Pravaty’s move back to her village forms the second part of the film when Prabha and Anu decide to accompany her on the bus journey and to stay overnight after enjoying a day on the beach. This offers the director the chance to show a different India, away from the bustle of Mumbai and to explore the problems facing Prabha and Anu. Earlier we learned that Prabha is actually married but that she has hardly ever seen her husband who is also a migrant, but in Germany. We learn this when a mysterious large box is delivered to her flat. Anu excitedly helps her open it to reveal a rice cooker with the label ‘Made in Germany’. (I remember that a rice cooker was a heavily symbolic possession in another migrant community, the West Africans of Paris in 35 Rhums, France 2009.) Prabha had an arranged marriage and didn’t meet her husband before the wedding. Even for an educated woman from Kerala, the conventions are powerful. She remains ‘married’ despite the separation. Anu risks the same kind of conflict with convention through her relationship with a young Muslim man. She worries that her parents will arrange her marriage and will be very angry if they learn about Shiaz (and already there is gossip among the other nurses).
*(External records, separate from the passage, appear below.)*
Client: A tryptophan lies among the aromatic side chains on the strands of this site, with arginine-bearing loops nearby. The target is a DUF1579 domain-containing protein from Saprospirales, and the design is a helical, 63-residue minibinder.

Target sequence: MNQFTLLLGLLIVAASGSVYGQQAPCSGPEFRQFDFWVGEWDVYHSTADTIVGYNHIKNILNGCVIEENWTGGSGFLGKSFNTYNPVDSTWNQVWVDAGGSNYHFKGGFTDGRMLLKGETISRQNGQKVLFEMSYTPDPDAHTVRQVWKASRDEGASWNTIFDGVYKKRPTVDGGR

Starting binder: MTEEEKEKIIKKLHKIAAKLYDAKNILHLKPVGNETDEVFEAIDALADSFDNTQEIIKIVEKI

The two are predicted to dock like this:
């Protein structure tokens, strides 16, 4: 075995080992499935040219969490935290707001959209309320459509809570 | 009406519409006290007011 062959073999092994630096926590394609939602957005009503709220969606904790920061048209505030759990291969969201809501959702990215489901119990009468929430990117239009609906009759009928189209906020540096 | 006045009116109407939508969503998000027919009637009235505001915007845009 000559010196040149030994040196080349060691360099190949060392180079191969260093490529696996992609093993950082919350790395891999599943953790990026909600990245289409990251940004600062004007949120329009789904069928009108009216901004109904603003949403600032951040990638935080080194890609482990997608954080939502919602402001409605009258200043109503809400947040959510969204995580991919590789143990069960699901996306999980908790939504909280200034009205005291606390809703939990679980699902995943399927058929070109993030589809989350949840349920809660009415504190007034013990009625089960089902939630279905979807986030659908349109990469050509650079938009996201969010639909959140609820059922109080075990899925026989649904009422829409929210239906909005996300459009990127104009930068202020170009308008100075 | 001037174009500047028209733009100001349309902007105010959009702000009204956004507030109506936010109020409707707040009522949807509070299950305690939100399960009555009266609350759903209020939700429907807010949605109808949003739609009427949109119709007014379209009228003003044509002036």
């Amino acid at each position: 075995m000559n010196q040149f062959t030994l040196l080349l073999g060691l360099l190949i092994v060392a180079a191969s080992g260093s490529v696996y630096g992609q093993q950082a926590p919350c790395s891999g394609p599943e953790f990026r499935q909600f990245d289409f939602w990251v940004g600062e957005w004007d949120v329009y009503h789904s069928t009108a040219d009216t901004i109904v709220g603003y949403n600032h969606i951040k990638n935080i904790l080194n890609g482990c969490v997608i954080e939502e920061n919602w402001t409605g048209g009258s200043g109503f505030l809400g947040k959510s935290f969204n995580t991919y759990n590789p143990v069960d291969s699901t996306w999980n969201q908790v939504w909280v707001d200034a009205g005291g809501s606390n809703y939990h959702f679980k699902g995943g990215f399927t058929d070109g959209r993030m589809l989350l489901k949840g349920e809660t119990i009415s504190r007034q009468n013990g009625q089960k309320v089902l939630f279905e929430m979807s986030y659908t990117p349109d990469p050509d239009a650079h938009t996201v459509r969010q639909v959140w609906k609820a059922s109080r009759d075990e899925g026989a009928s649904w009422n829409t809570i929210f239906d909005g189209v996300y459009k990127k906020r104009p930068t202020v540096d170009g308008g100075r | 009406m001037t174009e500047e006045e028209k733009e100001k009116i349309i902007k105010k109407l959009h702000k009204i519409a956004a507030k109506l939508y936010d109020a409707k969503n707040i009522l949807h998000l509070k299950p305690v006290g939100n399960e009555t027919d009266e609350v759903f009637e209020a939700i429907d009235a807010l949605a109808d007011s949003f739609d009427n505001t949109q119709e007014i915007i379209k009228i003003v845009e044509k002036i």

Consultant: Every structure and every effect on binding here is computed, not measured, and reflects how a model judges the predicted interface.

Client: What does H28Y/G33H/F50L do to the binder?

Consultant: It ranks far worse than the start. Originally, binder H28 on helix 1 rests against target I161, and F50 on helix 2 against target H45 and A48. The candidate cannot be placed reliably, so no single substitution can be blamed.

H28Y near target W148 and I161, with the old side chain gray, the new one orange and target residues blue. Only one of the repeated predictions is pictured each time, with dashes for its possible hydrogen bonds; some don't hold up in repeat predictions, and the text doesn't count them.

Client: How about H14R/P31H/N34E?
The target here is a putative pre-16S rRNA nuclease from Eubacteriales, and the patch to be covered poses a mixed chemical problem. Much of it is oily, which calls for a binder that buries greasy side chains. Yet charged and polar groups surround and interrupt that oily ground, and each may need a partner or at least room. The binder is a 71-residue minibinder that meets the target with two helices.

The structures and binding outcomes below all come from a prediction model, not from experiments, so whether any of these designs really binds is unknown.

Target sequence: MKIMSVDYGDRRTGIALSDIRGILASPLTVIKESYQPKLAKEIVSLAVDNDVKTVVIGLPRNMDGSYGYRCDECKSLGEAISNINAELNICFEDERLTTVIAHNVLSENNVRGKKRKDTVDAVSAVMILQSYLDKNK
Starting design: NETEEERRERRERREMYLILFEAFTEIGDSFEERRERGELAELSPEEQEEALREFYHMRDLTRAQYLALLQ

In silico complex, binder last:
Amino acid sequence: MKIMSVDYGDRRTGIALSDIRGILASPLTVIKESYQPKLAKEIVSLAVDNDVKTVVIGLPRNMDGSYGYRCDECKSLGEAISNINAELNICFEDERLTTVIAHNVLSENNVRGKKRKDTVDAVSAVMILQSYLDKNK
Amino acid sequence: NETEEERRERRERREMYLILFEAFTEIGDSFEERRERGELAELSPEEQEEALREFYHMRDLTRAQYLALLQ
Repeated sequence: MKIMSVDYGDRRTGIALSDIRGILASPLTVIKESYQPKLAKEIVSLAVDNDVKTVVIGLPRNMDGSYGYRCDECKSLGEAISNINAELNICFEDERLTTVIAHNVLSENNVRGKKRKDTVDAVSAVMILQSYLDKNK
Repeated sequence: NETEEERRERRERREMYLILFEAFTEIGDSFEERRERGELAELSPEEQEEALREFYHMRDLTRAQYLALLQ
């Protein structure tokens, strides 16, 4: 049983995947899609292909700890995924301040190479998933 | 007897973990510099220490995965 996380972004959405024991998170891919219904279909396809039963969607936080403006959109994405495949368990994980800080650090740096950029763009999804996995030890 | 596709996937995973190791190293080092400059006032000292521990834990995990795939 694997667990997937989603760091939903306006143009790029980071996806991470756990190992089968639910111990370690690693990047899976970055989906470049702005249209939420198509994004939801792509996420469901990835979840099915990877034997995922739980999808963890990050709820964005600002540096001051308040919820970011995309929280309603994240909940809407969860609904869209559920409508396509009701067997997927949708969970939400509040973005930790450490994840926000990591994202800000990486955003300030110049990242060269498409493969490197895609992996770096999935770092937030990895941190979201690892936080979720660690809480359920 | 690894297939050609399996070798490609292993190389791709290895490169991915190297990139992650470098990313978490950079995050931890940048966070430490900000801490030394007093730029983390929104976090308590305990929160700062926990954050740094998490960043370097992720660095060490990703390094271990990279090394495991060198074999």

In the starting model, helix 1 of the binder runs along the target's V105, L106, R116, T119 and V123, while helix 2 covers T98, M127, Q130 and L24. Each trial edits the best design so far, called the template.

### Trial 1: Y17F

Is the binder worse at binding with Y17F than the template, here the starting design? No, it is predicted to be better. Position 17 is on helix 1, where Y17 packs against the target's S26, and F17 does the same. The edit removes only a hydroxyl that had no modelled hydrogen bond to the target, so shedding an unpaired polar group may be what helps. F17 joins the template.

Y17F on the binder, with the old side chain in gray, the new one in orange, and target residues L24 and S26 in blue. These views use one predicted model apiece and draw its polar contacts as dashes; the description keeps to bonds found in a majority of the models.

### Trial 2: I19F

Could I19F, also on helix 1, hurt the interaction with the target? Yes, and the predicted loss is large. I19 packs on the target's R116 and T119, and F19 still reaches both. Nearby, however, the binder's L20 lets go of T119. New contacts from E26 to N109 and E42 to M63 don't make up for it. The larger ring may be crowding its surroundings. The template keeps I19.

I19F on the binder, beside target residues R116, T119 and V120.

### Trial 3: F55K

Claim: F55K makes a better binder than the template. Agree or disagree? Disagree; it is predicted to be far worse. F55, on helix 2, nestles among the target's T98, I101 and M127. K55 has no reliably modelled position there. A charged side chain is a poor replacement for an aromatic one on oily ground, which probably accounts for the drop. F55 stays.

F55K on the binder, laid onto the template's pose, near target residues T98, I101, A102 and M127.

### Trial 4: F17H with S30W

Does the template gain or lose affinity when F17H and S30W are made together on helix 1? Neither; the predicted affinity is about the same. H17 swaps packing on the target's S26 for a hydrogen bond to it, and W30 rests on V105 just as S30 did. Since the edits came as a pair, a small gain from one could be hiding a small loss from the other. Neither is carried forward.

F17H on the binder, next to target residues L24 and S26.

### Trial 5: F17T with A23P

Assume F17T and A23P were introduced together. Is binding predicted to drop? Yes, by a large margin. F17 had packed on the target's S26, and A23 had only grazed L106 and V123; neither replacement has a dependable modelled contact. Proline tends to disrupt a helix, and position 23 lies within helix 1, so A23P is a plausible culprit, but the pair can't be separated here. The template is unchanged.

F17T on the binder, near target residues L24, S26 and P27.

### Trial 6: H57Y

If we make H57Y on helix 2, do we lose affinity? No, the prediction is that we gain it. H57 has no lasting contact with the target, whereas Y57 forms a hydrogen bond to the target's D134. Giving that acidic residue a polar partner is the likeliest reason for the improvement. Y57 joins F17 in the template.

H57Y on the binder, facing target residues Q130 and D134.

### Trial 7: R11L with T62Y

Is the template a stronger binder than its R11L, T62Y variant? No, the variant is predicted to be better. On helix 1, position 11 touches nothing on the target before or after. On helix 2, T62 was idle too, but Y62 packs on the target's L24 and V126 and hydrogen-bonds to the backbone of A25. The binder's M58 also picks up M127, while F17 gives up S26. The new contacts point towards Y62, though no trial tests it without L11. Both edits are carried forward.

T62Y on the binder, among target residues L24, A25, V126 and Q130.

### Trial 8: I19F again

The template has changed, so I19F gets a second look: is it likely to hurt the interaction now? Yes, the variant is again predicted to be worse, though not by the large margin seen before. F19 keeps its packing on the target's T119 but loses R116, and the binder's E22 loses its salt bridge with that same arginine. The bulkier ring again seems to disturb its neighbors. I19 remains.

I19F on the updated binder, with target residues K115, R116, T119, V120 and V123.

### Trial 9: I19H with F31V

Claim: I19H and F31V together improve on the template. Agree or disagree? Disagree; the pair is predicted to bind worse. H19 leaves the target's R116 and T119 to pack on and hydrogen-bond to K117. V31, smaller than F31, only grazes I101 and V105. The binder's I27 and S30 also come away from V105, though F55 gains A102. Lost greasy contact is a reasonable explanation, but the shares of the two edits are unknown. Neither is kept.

I won’t spoil the narrative by revealing what happens in the final section by the sea, except to say that Shiaz follows Anu and meets her in a romantic spot.


The final sequences include what we might think of as a moment of ‘magic realism’ or perhaps simply a fantasy moment. The feel of the film changes at this point. Mostly the overall aesthetic is realist in the bustle of Mumbai but the last section is on the beach in Ratnagiri. Music is important in signalling a change. Throughout the film there are different forms of music used very effectively in short bursts but in the final scene the music appears to be a form of orchestral synth/electronic music which is powerfully emotional, at least for me. The narrative does not have a conventional ending as such but the music creates a moment of heightened awareness on the beach. The music credits list two composers Dhritiman Das and Topshe. The cinematography is by Ranabir Das and the two sections of the film are shown differently. Mumbai is dark and in the monsoon season wet. It shows the characters often caught in crowds or confined spaces. The documentary experience of the director is evident in some scenes. The coastal village is open and light. The one aspect of the film which I haven’t worked out is exactly what the title means – apart from the general sense that Mumbai is a city of the imagination, of illusions but also of promise. I do find it a difficult title to remember, but that is my problem. As 2024 comes towards its close I think this film competes with Alice Rohrwacher’s La chimera as my favourite of the year. I do hope people everywhere get the chance to see it. It’s already out in the US through Slideshow/Janus and opens in more territories over the next few weeks. Here’s the original trailer from Unifrance:


A very fine movie. I especially liked the sense of Mumbai as this bustling, crowded city. The movie feels very much like social realism for much of its length, but, as Roy suggests, the end is closer to magic realism. The final shot is a great one. And the ending is one of those identified by Michael Walker in his book on ‘Endings in the Cinema’.